08/05/2020

El club de la comedia distópica

Por Pedro Lechuga Mallo

No sé ustedes cómo llevarán eso de las salidas controladas por el doble reloj de la vida, el que se puede consultar en las manillas de la fecha de nacimiento del DNI y el que llevamos atado a la muñeca. En mi caso, el salir de la pecera de cemento y ladrillo de mi casa me provoca cierto desgaste mental. Mientras voy caminando observo a las decenas de personas que deambulan a mi alrededor y me entran ganas de frotarme los ojos para descartar que estamos viviendo en una distopía. Pero como es desaconsejable tocarse los ojos con las manos, no tengo más remedio que aceptar la supuesta realidad que está ante mis ojos y que es digna de una novela futurista y distópica. Y así sigo maquinando y pensando si seríamos capaces de acostumbrarnos a que esta excepcionalidad se convirtiera en normalidad. Es más, mi cabeza no descansa hasta que vuelvo a mi madriguera y dejo de ver zombies de entre 14 y 70 años arrastrándose por el asfalto.

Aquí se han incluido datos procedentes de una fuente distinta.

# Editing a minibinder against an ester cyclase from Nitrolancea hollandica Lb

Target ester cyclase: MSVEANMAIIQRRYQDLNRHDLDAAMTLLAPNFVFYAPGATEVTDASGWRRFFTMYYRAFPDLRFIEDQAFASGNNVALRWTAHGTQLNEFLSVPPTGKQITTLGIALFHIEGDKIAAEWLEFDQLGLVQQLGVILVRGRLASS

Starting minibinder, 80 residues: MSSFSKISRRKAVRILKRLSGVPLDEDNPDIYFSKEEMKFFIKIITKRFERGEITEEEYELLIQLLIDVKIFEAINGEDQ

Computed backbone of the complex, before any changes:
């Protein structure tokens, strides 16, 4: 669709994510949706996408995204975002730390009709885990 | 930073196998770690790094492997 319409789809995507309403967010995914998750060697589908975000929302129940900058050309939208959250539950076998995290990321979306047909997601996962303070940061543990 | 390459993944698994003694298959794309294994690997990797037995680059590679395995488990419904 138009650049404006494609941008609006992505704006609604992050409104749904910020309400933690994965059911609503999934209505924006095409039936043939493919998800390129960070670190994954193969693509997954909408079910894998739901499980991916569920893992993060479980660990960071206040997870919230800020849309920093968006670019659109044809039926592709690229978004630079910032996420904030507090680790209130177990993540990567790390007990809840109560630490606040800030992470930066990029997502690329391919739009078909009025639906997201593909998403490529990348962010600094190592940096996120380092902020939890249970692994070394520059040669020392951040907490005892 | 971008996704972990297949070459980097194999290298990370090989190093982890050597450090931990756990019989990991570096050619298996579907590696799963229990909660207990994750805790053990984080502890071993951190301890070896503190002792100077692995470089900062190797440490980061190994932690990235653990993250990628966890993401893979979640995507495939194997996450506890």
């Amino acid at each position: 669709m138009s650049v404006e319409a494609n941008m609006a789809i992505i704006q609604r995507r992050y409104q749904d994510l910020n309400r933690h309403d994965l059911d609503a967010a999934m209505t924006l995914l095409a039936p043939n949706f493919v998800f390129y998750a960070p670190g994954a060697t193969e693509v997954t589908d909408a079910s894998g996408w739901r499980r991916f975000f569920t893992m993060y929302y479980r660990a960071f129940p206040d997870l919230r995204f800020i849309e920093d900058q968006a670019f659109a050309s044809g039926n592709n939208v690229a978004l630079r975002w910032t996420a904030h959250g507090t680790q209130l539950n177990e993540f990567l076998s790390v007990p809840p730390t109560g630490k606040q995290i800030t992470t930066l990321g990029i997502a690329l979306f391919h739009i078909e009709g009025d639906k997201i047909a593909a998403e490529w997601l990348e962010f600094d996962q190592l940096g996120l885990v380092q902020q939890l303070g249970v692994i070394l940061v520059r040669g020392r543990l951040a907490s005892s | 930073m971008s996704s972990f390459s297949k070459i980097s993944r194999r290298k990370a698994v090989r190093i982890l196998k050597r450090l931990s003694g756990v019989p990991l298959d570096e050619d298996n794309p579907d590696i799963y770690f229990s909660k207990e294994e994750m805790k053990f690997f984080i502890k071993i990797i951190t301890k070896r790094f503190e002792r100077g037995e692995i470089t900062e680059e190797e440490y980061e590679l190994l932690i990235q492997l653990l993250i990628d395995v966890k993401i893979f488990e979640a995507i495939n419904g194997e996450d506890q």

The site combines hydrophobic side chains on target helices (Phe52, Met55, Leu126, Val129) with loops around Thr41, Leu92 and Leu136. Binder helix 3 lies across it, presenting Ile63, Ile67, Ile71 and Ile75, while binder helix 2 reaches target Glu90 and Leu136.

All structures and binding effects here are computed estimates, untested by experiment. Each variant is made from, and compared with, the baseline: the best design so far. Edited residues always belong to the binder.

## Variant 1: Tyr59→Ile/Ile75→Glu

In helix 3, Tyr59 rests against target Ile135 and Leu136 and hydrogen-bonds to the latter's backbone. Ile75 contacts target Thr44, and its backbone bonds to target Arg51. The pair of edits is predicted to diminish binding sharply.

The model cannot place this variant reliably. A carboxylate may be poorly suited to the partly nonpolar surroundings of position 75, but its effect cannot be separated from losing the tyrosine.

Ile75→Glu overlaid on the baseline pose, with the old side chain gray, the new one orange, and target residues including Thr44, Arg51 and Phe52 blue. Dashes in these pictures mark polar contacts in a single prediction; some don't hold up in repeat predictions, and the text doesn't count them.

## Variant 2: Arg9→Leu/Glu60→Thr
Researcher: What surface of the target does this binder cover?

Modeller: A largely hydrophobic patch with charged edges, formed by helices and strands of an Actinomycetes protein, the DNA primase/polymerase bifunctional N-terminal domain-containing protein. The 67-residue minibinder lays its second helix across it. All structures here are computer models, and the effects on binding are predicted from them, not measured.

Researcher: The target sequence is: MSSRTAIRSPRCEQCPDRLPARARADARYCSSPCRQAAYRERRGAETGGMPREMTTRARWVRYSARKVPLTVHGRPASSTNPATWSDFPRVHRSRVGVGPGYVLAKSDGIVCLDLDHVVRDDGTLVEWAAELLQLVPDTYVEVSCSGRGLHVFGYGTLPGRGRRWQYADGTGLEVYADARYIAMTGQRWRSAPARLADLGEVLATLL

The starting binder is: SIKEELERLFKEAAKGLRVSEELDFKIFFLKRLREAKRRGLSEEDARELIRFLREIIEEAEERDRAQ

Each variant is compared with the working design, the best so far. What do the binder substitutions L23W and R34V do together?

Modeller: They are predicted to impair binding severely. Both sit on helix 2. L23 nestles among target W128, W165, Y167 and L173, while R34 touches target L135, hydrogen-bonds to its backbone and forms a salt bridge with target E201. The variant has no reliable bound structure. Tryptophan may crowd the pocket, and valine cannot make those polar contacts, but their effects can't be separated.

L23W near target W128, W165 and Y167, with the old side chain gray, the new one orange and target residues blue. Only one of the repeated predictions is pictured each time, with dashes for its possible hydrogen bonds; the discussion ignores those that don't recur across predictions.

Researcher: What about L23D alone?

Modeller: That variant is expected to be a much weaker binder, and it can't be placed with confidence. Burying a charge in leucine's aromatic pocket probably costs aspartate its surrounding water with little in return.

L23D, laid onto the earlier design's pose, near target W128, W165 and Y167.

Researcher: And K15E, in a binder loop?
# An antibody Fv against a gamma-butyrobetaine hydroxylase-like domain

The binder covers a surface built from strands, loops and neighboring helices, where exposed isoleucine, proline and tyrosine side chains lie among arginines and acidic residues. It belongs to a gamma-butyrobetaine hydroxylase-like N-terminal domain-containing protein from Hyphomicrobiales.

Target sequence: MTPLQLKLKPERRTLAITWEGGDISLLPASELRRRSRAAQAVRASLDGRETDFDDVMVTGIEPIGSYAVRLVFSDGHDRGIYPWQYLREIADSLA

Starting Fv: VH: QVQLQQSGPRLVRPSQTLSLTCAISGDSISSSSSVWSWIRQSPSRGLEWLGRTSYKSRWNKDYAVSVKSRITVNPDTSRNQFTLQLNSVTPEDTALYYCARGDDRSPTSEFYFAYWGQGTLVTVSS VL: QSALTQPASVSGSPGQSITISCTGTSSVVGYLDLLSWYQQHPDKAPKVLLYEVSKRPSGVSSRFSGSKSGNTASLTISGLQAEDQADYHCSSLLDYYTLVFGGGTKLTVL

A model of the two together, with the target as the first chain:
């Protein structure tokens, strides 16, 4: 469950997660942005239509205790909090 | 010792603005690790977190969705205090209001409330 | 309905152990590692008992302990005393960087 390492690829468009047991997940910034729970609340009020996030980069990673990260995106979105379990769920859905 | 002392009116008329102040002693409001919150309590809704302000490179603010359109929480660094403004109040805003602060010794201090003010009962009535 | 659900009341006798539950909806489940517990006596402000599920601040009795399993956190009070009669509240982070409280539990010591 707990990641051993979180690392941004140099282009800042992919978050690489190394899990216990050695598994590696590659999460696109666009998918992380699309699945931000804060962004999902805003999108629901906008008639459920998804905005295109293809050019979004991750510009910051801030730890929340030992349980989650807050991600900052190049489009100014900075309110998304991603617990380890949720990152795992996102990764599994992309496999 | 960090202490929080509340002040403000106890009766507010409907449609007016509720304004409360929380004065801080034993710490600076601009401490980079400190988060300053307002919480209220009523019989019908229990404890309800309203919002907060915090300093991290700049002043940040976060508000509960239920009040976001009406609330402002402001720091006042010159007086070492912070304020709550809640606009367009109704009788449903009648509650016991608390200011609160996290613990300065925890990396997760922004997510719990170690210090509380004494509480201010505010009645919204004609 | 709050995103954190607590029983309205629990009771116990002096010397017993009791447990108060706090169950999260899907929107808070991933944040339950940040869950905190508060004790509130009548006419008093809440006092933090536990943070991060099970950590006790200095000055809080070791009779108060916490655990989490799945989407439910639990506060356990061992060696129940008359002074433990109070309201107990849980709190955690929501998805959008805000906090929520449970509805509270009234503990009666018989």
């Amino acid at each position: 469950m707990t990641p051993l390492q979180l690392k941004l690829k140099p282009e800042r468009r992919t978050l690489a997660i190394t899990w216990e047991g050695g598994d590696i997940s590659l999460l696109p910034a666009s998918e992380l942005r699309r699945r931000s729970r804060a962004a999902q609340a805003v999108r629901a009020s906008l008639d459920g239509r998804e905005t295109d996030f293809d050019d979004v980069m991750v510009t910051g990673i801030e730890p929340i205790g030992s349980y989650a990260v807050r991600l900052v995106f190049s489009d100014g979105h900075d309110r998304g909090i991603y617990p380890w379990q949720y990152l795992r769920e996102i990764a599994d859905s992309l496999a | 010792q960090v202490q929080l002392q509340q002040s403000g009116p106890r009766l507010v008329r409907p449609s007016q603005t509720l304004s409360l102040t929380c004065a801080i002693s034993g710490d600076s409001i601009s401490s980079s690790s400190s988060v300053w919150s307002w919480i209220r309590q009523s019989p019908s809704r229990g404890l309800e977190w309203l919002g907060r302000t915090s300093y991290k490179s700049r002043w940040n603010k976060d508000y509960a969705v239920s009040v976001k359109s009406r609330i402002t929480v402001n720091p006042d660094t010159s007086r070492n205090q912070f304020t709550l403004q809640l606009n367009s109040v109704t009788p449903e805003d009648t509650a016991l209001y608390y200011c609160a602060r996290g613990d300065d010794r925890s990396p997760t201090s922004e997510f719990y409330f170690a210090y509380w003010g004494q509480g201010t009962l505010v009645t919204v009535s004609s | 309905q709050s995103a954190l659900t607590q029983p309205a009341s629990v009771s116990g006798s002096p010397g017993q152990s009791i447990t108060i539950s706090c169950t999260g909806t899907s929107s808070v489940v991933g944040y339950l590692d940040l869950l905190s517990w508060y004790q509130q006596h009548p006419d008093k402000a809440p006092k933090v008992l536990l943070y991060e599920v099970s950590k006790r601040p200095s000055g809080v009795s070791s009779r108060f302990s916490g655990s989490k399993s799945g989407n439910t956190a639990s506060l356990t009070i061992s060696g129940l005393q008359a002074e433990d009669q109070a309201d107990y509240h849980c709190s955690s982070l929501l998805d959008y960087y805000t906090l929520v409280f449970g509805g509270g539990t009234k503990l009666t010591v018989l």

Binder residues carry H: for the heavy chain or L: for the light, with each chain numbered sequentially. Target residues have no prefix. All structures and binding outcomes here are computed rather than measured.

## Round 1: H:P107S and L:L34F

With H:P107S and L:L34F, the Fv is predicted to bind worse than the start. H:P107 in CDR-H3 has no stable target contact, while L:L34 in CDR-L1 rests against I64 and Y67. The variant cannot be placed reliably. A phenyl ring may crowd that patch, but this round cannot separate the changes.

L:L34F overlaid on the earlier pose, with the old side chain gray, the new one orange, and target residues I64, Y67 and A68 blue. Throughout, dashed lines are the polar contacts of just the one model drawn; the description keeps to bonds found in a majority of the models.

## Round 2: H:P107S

Pero antes de refugiarme en mi morada tengo que poner en peligro mi integridad física, ya que con el codo empujo la puerta del portal, también con el codo llamo al ascensor y selecciono el piso en cuestión. Eso sí, reconozco que he intentado abrir con las llaves en el codo la puerta de casa pero no he sido capaz. No quiero ser agorero, pero tiene que estar por las nubes la prevalencia de epicondilitis. Pero esto no acaba aquí, luego toca el malabarismo para quitarte las zapatillas reduciendo al máximo las probabilidades de contagio, para lo que en ocasiones hay que hacer piruetas que no tienen nada que envidiar a las de los espectáculos de ‘El Circo del Sol’. De ahí al baño a lavarte las manos, a las que ya les quedan menos de cincuenta lavados para perder definitivamente las huellas dactilares.